ABD'de, ''toplumun dezavantajlı gruplarından gelen insanlara üniversiteye girsin diye, yüzde 15 kontenjan ayrıldığını anlatan Özcan, şunları kaydetti:

''Biz ise zaten dezavantajlı olan öğrenciyi daha da dezavantajlı duruma getirmek çalışıyoruz. Bence çok hakkaniyetsiz olan bir durum ve derhal bunun düzeltilmesi gerek. Mesleki ve teknik mezunlarına bu kadar ihtiyaç olunan bir ülkede böyle bir politikanını takip edilmesi gerçekten çok çok acınacak bir durumdur. O kadar kötü durumdayız ki hem ihtiyacımız var o konuda çalışan insanlara hem de yetişmemesi için elimizden geleni yapıyoruz. Biz şunun peşinde değiliz; biz böyle bir eşitliği sağlayarak bütün meslek okulu öğrencilerinin üniversiteye girmeyeceğini biliyoruz. Bizim yapmak istediğimiz mesleki ve teknik eğitimi sevimli hale getirip, en kabiliyetli öğrencilerin o istikamete girmesidir. Ben biliyorum 300 binin içinde sadece 212 öğrenci üniversiteye girebiliyor. Çok da artacağını düşünmüyoruz. 500 öğrenci girse ne olacak. Ben onun peşinde değilim.''

Katsayı ile meslek liselerinin değil genel liselerin en çok zarar gördüğünü belirten Özcan, alan değiştirilmesi durumunda puanın düştüğünü anımsattı.

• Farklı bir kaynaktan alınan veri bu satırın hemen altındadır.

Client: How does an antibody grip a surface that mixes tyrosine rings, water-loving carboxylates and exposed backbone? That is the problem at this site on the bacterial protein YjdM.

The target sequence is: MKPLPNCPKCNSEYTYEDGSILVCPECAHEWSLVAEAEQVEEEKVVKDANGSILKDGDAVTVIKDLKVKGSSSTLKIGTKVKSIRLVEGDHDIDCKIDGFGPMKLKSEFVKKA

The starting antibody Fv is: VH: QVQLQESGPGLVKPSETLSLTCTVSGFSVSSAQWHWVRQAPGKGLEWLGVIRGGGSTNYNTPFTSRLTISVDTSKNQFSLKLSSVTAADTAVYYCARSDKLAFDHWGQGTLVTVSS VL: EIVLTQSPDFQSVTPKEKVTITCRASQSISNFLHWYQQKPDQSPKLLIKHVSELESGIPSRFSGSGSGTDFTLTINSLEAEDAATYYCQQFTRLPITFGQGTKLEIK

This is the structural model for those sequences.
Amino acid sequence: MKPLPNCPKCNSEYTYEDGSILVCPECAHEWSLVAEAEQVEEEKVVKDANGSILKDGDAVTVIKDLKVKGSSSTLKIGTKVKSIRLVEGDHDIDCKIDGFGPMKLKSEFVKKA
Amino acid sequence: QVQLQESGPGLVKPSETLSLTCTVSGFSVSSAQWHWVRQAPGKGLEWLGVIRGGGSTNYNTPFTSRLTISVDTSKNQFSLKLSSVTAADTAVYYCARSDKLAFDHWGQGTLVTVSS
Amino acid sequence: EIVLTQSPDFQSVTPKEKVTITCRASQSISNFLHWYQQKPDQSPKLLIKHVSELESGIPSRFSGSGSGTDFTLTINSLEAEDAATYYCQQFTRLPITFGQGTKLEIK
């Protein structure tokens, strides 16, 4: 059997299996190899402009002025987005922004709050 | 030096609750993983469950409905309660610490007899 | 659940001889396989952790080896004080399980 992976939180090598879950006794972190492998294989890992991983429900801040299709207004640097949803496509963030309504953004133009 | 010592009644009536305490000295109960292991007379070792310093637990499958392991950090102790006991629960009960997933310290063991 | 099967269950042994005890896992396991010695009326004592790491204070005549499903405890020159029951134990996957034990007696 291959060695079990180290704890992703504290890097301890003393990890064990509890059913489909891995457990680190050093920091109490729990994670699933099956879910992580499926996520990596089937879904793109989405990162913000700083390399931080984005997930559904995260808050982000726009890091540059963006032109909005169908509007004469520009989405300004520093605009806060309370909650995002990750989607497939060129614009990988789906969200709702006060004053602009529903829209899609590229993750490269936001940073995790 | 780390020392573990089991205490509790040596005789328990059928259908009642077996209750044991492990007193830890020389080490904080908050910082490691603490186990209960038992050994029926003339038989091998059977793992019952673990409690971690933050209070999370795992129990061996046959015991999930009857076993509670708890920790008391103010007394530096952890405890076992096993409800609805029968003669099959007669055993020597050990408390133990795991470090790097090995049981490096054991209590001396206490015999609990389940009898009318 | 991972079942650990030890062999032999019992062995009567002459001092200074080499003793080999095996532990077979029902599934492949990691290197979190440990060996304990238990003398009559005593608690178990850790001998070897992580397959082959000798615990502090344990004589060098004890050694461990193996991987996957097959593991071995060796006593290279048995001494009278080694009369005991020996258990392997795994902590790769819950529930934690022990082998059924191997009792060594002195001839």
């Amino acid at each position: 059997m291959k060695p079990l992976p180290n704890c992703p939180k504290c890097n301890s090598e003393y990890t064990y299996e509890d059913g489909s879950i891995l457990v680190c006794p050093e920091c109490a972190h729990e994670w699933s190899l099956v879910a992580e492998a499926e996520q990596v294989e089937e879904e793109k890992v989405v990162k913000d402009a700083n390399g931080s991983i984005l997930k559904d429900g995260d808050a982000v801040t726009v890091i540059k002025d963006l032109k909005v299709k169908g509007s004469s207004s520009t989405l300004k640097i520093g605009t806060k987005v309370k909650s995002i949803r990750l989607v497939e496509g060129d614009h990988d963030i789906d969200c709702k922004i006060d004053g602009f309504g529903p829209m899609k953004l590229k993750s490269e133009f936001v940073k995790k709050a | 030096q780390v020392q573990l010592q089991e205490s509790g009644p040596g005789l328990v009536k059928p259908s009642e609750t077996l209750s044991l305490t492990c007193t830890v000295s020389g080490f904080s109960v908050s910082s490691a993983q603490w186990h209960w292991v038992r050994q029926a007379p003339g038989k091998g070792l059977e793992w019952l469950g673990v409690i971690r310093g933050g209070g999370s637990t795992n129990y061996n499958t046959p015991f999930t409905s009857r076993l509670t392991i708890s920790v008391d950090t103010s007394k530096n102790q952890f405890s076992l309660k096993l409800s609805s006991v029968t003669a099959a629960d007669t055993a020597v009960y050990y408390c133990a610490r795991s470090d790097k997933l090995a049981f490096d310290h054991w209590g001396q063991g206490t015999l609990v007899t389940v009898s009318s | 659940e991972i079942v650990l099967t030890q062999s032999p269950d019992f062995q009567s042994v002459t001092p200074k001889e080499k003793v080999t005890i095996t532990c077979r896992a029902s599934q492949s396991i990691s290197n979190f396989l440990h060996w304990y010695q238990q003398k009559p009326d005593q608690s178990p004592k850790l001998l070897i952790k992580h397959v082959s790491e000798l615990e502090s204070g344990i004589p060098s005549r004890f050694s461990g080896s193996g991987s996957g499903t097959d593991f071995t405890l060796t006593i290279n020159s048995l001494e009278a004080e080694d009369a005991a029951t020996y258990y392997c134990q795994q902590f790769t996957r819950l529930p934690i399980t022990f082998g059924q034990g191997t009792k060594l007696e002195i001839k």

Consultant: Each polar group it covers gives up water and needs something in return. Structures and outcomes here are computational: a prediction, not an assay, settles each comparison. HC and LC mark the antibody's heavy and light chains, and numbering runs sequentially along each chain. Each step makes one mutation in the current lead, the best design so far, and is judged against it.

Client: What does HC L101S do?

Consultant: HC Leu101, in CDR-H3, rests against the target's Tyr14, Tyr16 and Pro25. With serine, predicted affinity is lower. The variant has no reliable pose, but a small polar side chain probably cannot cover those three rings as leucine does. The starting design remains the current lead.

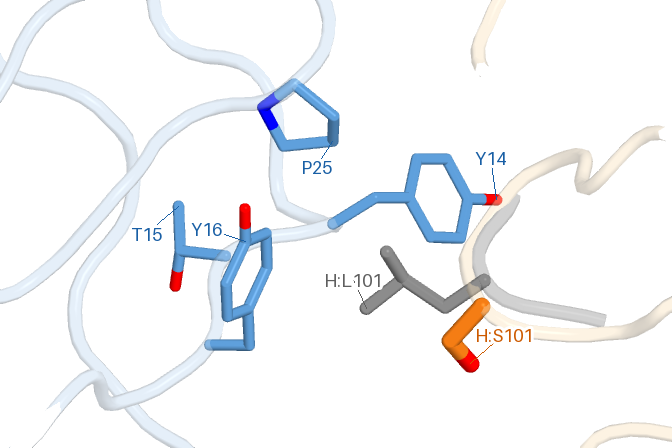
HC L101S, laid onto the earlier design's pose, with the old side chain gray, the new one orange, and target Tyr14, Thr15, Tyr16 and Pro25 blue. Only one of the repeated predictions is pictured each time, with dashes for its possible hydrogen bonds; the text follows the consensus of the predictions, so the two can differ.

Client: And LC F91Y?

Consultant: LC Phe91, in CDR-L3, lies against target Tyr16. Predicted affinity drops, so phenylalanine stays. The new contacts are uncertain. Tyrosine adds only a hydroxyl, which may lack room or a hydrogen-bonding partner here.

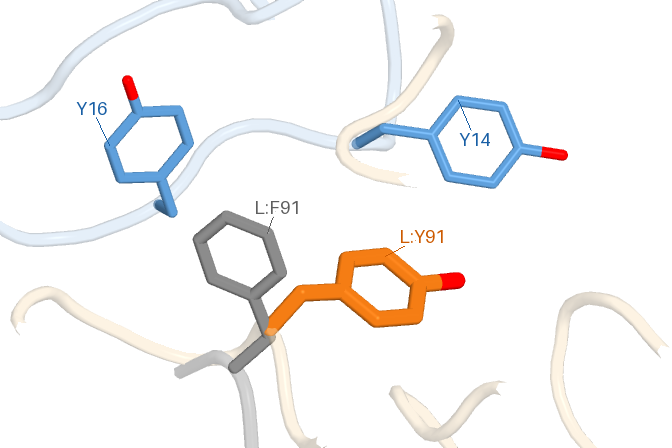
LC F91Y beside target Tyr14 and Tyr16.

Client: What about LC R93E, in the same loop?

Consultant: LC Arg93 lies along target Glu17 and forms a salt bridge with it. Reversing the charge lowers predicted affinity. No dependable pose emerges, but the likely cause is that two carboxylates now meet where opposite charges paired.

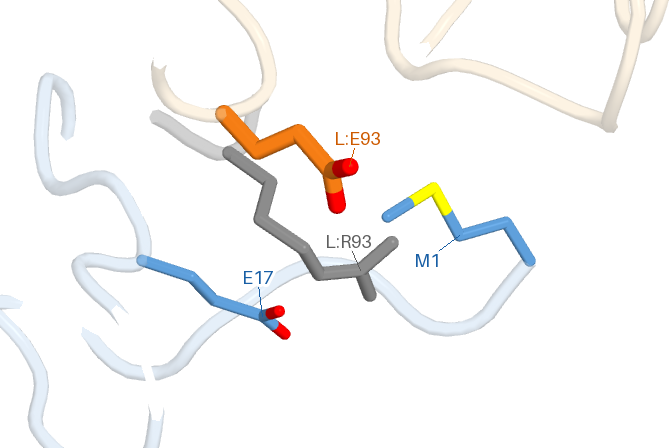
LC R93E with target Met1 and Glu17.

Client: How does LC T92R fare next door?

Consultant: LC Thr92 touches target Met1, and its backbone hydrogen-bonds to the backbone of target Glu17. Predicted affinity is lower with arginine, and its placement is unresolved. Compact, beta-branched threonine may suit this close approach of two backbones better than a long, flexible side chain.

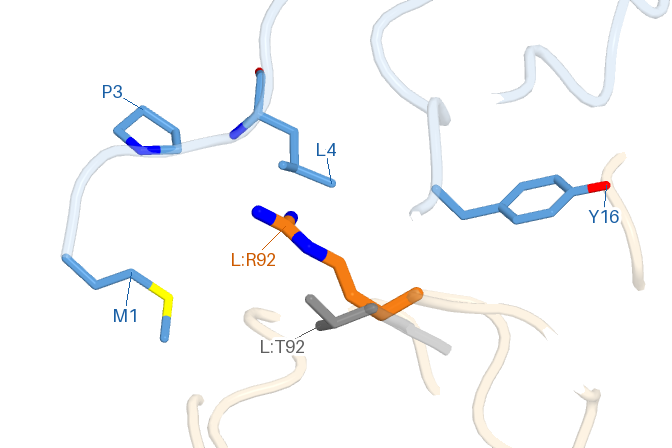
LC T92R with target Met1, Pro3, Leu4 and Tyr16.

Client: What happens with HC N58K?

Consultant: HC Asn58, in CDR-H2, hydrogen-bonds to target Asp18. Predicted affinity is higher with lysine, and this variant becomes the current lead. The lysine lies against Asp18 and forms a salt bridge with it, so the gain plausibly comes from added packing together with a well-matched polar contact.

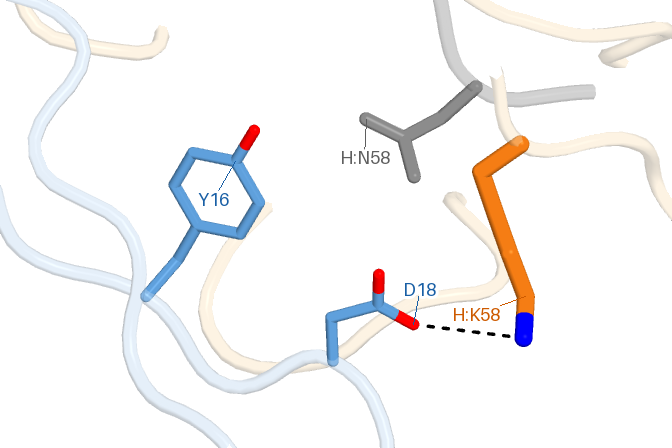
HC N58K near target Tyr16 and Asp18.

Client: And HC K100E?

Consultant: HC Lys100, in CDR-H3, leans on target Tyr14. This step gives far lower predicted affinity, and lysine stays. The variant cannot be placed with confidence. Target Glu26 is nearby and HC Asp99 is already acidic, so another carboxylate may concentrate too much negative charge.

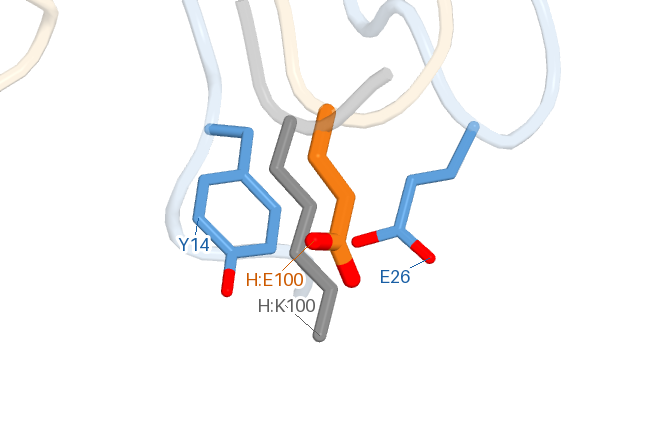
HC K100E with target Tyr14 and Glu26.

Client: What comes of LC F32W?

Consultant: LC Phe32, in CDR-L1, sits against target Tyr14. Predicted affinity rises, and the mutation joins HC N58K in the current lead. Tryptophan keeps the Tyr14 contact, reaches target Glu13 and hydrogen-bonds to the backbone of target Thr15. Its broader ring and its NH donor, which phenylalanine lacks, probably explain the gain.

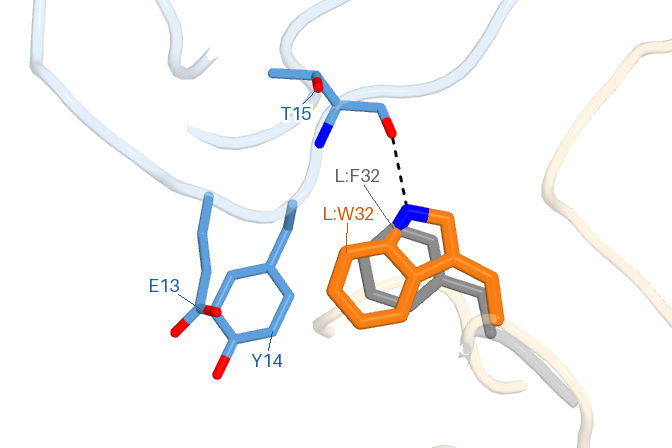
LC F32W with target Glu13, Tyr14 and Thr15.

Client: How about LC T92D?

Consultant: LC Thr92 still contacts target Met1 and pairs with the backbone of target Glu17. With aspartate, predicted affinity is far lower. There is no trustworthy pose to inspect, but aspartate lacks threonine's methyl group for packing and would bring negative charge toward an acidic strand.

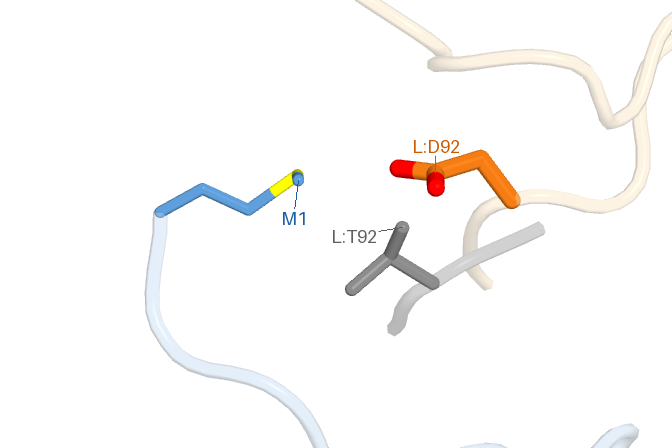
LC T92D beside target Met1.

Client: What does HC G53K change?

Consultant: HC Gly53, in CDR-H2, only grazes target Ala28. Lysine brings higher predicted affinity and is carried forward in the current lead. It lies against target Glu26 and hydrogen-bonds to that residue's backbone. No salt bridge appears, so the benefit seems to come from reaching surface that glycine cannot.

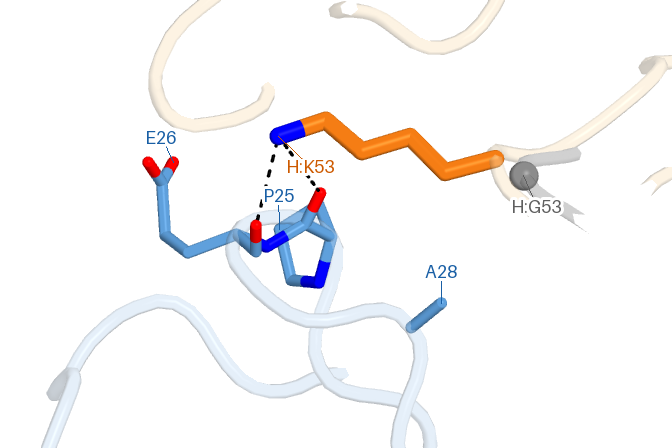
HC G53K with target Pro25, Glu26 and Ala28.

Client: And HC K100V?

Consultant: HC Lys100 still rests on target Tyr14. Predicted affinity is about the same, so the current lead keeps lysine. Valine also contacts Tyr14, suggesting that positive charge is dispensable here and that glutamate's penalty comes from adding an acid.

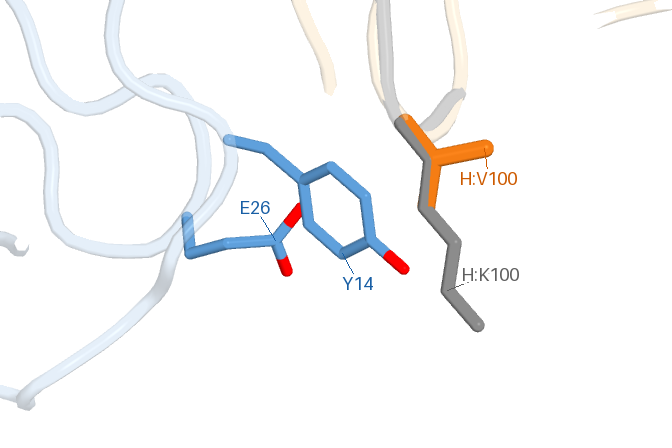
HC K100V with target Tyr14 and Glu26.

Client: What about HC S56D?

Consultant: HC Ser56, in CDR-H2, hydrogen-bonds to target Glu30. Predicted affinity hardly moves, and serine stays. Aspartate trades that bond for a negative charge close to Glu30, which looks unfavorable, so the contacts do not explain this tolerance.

Yeni düzenlemeyle ilgili planlarını 17 Aralık'ta yapılacak YÖK Genel Kurulu'nda görüşeceklerini söyleyen Özcan, ''B planımız var, C planımız var, D ve E'ye kadar planımız var. Bunu baştan biliyorduk, her şeye hazırlandık'' diye konuştu.

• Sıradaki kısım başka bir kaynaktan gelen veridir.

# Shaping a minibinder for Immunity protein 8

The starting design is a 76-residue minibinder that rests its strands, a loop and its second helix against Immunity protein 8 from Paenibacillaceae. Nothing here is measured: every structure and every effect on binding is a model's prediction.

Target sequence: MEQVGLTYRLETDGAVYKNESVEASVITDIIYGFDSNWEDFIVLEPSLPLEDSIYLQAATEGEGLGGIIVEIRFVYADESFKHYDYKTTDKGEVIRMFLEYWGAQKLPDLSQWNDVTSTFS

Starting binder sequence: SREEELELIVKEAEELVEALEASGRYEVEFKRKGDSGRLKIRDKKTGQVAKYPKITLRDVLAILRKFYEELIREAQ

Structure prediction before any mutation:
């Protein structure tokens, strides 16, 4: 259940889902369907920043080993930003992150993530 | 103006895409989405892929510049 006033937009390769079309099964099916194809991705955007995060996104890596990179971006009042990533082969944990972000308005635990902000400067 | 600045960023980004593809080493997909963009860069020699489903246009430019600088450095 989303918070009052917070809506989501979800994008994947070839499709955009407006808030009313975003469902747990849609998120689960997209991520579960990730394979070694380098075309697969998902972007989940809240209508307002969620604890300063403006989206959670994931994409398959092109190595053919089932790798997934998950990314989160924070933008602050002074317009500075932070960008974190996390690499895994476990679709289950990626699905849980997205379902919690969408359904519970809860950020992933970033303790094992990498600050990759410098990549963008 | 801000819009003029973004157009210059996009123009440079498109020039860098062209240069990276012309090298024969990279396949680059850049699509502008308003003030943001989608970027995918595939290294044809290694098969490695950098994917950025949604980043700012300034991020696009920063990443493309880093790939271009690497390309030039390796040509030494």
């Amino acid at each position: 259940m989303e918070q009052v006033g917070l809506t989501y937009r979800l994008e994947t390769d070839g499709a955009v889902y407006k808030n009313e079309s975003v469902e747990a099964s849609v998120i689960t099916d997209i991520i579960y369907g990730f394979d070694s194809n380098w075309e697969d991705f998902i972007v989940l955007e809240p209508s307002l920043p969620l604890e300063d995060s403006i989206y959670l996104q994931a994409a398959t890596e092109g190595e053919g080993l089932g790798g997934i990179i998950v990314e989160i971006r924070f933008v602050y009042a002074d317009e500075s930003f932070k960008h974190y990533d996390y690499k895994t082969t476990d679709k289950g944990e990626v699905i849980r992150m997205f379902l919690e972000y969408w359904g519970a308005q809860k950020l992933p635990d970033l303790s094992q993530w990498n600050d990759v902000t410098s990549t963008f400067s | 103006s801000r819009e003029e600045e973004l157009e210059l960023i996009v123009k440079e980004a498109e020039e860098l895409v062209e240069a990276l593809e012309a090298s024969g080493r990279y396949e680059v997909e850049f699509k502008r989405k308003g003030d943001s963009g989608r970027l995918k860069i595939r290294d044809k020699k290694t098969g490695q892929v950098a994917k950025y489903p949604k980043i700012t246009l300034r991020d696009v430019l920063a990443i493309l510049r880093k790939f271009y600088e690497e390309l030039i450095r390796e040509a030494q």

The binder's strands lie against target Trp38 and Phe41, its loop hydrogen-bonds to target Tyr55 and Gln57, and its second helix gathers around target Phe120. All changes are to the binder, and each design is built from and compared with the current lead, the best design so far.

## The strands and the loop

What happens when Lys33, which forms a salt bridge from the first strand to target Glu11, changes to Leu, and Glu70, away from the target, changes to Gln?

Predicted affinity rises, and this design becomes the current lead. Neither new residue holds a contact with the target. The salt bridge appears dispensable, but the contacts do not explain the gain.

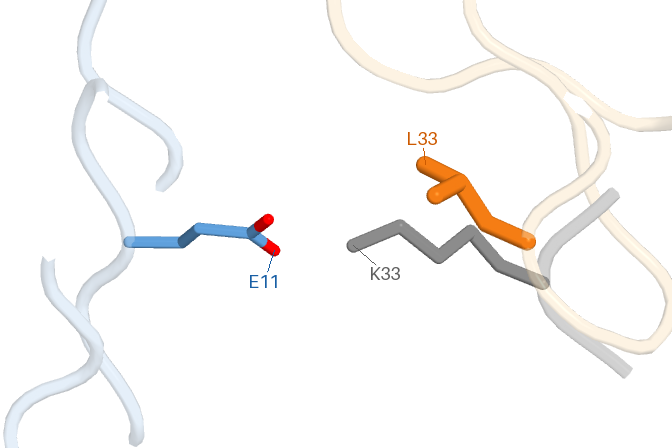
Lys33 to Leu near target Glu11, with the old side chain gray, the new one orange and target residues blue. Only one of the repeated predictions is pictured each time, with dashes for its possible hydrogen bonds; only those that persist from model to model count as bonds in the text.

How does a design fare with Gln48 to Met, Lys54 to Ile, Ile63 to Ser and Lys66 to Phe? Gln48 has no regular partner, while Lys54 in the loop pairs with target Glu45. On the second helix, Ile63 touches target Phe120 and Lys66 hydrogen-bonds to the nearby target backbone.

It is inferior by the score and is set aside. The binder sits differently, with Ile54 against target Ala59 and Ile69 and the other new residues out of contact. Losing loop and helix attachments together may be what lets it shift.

''Ailelerin kesinlikle mağdur olmayacağını'' anlatan Özcan, ''Bunun için ben her şeyi yaparım'' dedi.

Bir gazetecinin ''Sınav sistemi tekrar değişebilir mi?'' sorusu üzerine, Özcan, sınavın değişmeyeceğini, sınav sisteminin ana hatlarıyla kalacağını söyledi. YÖK Başkanı Prof. Dr. Yusuf Ziya Özcan ''Tarihleri aynı kalacak, mümkün olduğu kadar değiştirmeyeceğiz, çünkü bu çocuklar için neredeyse ölüm olur. Ona göre hazırlanıyorlar. O insanlara çok büyük bir sorumluluğumuz var, onu gözardı edemeyiz hiç bir zaman'' dedi.

Bu sorumluluğu ciddi bir şekilde omuzlarında hissettiğini belirten Özcan, ''çocuklara zarar gelmesin'' diye uykularının kaçtığını ifade etti.

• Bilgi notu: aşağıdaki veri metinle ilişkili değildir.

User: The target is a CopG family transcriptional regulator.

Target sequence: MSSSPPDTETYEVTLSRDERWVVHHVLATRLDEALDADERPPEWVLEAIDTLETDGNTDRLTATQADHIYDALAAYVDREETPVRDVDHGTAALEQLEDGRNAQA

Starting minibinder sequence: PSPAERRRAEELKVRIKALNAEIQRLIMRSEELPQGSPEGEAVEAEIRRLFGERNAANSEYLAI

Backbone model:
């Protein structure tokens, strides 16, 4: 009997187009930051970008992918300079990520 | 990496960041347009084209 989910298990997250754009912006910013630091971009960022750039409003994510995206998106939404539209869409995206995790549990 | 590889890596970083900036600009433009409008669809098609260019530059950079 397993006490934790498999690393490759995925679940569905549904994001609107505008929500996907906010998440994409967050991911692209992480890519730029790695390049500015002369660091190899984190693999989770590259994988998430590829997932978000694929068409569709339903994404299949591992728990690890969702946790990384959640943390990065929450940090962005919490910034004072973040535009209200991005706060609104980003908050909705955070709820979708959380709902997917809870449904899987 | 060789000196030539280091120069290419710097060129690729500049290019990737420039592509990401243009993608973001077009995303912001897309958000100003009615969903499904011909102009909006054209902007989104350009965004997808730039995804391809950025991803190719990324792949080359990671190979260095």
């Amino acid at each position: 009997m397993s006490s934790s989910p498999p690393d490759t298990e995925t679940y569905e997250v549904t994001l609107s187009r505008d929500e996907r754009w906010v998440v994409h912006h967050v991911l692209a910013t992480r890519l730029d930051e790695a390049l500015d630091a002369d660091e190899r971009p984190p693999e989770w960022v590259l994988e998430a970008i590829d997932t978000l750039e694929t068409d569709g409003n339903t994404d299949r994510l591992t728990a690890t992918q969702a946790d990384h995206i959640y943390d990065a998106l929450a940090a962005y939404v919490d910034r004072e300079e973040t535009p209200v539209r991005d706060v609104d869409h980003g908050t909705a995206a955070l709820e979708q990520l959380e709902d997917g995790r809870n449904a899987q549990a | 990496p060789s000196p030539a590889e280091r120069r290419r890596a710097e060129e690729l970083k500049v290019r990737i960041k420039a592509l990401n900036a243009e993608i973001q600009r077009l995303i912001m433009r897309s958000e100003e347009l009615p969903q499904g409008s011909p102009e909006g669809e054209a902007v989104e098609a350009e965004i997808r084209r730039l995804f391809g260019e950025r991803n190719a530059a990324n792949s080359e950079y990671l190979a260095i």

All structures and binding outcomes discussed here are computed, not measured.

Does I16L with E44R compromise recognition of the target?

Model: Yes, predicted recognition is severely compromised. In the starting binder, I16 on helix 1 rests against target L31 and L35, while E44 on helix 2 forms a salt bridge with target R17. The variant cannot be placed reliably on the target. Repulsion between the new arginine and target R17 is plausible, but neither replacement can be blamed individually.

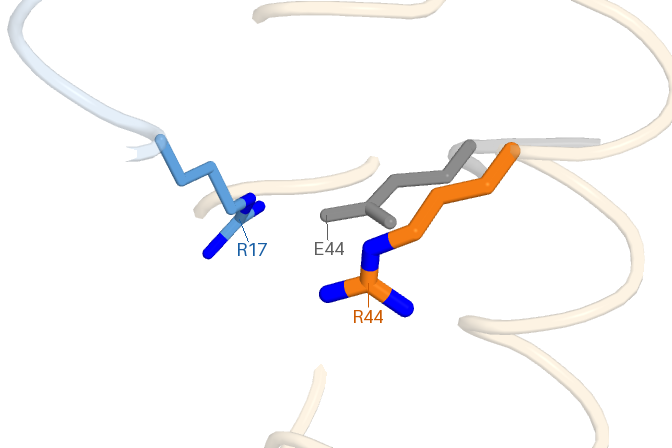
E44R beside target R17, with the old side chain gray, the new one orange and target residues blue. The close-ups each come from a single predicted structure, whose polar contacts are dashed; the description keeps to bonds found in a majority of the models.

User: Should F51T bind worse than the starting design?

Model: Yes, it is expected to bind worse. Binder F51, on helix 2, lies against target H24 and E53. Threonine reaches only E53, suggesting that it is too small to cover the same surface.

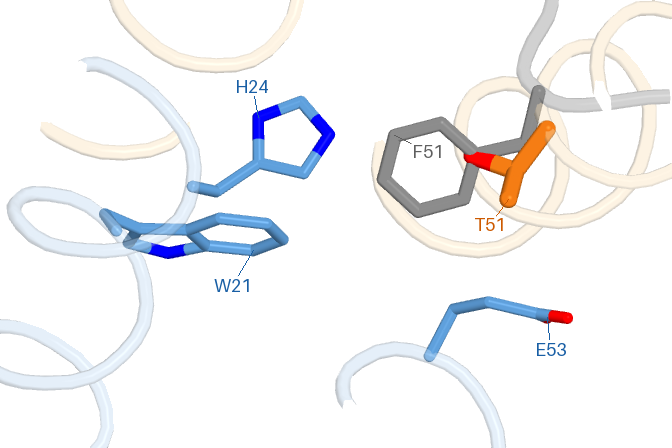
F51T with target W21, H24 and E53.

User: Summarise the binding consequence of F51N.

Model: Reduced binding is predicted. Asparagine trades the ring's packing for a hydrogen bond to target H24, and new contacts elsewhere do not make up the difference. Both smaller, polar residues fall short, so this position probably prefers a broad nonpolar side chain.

"İmam Hatiplere ihtiyaç kalmayacak"

Bir gazetecinin ''Bu karara daha çok tepki veren öğrenciler daha çok İmam Hatip Lisesi öğrencileri ve bu okuldan mezunlar. Burada imam hatip meselesini tam tartışmadığımız için mi bu katsayı meselesi tam çözülemiyor?'' sorusu üzerinde şunları söyledi:

''İmam hatiplilerin ortada görülmesinin bir nedeni, onların birazcık daha organize olmasıdır. Zannediyorum onlar bu 10 yıllık uygulamada katsayının getirilmesinden en çok zarar gören insanlar olduğu için daha organize görünüyorlar, meselelerine sahip çıkıyor görünüyorlar. Mesleki teknik eğitimde de dernek temsilcileri görüşüyor. Hep bu imam hatip liseliler böyle mi kalacak meselesini merak ediyorsanız, onu da bir şekilde bu ülkenin halletmesi gerekiyor. Şöyle olabilir, sesli düşünüyorum; imam hatip okullarını genel liseye çevirirsiniz. Bu ortaöğretimdeki Din Kültürü ve Ahlak Bilgisi Dersi kaldırılabilir. Seçmeli bir din dersi getirilebilir. Temel dini bilgiler öğrencilere kazandırılabilir. Alevi öğrencileri için 'Aleviliğin Temel Prensipleri' dersi yapılabilir. Böyle bir yolla, her zaman ülkemizde ciddi tartışmalara neden olan imam hatip meselesi halledilebilir. Hiç kimse çocuğunu imam hatiplere imam olsun diye yollamıyor, hepimiz biliyoruz. Oradaki amaç biraz dini ile ilgili bilgileri öğrensin, hayata hazır başlasın gibi. O ihtiyacı başka şekilde karşılarsanız, herhalde imam hatiplere ihtiyaç kalmaz diye düşünüyorum.''

''İmam ve hatip olacak kişiler için kaynak nereden sağlanacak?'' sorusu üzerine, Özcan, bu okullardan bazılarının Diyanet İşleri Bakanlığına bağlanabileceğini söyledi.